Analysis: Let the battle begin - a quest for Rabbi Yosef's successor

Who will keep Shas united now that Rabbi Ovadia Yosef is gone?

Eli Yishai, Rabbi Ovadia Yosef and Arye Deri 521 (photo credit: Marc Israel Sellem)
Eli Yishai, Rabbi Ovadia Yosef and Arye Deri 521
(photo credit: Marc Israel Sellem)
Three years ago, when Rabbi Ovadia Yosef turned 90, The Jerusalem Post printed a column on what would happen when he dies.
Shas officials interviewed for the column would only say that he would live until 120 like Moses. The comparison did not work, not only because the rabbi was destined to die earlier, but also because Moses made a point of appointing a successor in Joshua while Yosef has left behind utter chaos.
Only when the Shas officials made sure they were completely off record, and only after looking over their shoulder a couple times to make sure no one was listening, did they point to Rabbi Ovadia’s successor: Rabbi Ovadia – or rather the rabbi’s picture on the wall.

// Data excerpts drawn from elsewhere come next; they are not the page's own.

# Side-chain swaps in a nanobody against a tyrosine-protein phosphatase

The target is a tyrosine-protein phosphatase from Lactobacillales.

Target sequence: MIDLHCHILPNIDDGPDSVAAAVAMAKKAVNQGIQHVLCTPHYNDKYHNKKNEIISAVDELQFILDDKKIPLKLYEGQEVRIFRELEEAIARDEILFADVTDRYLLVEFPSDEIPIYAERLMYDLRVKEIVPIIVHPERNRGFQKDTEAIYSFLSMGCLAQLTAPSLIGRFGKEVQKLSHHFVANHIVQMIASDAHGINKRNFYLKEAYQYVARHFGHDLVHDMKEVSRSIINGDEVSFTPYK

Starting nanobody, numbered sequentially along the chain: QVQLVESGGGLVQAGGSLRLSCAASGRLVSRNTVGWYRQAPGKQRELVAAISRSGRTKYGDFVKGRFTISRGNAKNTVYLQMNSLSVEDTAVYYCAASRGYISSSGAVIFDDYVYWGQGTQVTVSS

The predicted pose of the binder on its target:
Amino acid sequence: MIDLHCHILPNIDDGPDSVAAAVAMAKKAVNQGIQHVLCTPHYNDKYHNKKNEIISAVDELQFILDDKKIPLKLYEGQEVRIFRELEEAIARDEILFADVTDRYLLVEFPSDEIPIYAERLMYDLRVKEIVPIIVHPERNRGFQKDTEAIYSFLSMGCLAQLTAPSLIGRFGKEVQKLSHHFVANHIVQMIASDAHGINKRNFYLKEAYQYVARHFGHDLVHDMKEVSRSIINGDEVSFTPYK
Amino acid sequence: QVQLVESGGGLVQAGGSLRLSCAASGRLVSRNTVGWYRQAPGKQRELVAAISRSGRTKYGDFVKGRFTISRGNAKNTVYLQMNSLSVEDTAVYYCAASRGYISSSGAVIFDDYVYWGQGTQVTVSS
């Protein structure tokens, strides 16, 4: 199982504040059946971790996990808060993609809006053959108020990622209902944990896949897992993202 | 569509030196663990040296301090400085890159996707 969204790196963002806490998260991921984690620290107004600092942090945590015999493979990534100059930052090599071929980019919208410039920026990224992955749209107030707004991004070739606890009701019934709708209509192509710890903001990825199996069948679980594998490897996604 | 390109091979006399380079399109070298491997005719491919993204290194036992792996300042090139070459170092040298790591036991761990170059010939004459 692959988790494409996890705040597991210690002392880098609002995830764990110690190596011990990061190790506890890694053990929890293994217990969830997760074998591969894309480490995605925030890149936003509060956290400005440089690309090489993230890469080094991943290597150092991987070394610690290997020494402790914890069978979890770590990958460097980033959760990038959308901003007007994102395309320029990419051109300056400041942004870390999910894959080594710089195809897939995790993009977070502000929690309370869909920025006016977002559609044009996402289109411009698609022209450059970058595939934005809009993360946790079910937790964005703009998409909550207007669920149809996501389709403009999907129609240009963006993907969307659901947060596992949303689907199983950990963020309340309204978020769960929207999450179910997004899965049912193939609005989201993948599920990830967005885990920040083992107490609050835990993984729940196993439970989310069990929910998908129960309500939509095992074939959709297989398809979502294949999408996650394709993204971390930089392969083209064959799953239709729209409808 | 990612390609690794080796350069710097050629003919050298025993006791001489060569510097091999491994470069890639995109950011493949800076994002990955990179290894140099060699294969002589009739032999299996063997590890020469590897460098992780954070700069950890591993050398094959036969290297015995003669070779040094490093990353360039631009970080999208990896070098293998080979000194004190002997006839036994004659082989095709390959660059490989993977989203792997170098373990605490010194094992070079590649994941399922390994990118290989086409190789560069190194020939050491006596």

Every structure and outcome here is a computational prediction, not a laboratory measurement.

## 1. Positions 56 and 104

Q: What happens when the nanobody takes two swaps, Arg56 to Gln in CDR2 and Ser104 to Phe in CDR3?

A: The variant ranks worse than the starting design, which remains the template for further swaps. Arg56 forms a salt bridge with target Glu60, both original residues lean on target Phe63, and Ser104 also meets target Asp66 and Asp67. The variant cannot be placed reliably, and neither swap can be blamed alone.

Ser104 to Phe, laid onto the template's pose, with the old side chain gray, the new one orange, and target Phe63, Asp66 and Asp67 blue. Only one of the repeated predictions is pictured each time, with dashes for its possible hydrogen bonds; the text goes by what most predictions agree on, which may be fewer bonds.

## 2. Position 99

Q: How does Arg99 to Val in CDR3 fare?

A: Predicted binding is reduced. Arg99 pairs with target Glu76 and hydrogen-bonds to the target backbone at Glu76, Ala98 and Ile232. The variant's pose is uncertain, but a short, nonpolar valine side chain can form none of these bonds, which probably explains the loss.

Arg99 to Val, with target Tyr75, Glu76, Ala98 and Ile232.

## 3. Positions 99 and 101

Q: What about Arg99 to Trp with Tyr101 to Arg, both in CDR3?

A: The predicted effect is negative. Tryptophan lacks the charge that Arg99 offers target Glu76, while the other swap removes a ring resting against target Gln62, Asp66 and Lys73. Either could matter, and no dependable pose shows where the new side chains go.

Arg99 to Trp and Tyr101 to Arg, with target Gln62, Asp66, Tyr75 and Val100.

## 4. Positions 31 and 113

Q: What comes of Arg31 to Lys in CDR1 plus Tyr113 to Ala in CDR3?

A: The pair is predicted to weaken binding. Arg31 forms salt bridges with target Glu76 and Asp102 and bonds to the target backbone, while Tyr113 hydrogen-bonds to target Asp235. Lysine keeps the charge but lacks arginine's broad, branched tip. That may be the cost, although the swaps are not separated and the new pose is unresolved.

The Shas officials remarked that the Lubavitcher Rebbe also was replaced by a picture on the wall and that Chabad has expanded by leaps and bounds since the rebbe’s departure.
The officials said they expected the traditional Sephardi masses who voted for Shas because of their respect for Rabbi Ovadia to continue to do so after his death.
But that was three years ago, before Shas was scarred by battles between Arye Deri and Eli Yishai and attempts by Haim Amsalem and Amnon Yitzhak to form rival parties. Now that the only thing holding Shas together is buried in the ground, keeping the party united may be an impossible task.
Yishai could take revenge against Deri by persuading five MKs to break off from Shas with him. That would legally enable him to take Shas’s name away.
Such a scenario is unlikely to take place immediately but it could happen ahead of the next general election or perhaps earlier if Prime Minister Binyamin Netanyahu decides to withdraw from parts of Judea and Samaria.
Deri steered the party in a dovish direction the first time he led the party, after which Yishai pushed it rightward. Deri could decide to keep it right-wing in an effort to maintain its base, but that’s not what he has indicated he wants to do.
In an interview with the Post in January, Deri said Shas was not nationalist and that Yosef would back a longterm interim agreement with the Palestinians. As leader of the party, it is Deri’s right to decide what Yosef’s legacy is and implement it.
He could decide that a central part of the legacy is Yosef’s ruling that land could be relinquished for a lasting peace. Angry at Bayit Yehudi for conspiring to leave Shas out of the government, Deri could take revenge by instructing his MKs to support withdrawing from the land of Bennett’s constituency, the settlers.
Shas’s orientation on diplomatic talks might not be the only change.
Deri has made no secret that he did not want the party he heads to be a religious party anymore. He wants a party with religious and secular people together to focus on helping poor sectors and bridging the socioeconomic gaps in society.
Deri has come out in favor of electoral reforms that Yosef vetoed in the past. He could end up boosting such reforms indirectly.
If Deri fails to keep the support of the two-thirds of the party’s voters who are not ultra-Orthodox, the Likud will be strengthened and Israel could go back to having two main large parties.
But that will only happen if the hundreds of thousands of Yosef supporters who came to his funeral Monday turn their back on the picture on the wall.